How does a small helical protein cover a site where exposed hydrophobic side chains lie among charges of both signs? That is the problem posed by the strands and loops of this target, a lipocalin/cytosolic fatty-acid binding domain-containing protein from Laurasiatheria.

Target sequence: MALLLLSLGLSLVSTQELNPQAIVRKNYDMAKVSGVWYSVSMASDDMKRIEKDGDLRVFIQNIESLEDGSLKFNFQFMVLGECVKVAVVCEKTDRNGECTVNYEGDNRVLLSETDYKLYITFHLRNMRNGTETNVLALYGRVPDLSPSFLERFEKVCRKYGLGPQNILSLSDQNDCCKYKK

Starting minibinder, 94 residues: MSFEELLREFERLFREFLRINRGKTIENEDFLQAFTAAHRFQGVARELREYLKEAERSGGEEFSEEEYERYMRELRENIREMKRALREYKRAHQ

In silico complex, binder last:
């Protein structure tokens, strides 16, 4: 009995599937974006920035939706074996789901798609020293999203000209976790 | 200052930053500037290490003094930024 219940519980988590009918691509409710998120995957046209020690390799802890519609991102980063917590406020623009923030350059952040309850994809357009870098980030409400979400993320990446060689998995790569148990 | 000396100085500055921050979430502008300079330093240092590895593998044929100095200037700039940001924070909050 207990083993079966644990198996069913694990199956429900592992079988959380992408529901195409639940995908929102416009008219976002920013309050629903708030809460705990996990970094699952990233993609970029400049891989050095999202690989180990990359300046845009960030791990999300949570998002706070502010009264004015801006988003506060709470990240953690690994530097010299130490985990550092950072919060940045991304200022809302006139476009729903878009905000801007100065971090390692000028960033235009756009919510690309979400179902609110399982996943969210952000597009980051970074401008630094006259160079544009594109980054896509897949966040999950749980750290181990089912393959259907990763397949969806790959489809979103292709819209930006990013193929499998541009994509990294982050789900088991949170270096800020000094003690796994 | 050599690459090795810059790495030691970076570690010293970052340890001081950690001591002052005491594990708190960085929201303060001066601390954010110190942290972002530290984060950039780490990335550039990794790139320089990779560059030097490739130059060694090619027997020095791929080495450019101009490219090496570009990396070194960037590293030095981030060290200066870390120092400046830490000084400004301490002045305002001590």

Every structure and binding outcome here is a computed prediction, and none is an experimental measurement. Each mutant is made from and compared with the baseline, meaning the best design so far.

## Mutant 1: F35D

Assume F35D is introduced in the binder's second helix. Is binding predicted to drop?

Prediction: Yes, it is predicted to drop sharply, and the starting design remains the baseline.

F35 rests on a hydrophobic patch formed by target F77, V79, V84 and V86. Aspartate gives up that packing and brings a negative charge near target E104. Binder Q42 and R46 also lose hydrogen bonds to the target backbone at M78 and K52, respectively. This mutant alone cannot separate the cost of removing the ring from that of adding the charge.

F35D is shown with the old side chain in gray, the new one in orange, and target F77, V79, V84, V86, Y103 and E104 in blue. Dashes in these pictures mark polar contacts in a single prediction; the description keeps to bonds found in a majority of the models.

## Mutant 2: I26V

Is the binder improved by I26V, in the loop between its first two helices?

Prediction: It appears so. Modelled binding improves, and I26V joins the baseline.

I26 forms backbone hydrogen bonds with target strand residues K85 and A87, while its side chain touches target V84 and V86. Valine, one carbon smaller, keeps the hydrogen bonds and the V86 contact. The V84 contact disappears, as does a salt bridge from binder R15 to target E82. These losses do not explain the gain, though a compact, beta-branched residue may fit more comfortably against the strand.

══════

> [Required work]
Every line of the listing above that includes "baseline" should be copied out.

> [Response below]
Every structure and binding outcome here is a computed prediction, and none is an experimental measurement. Each mutant is made from and compared with the baseline, meaning the best design so far.
Prediction: Yes, it is predicted to drop sharply, and the starting design remains the baseline.
Prediction: It appears so. Modelled binding improves, and I26V joins the baseline.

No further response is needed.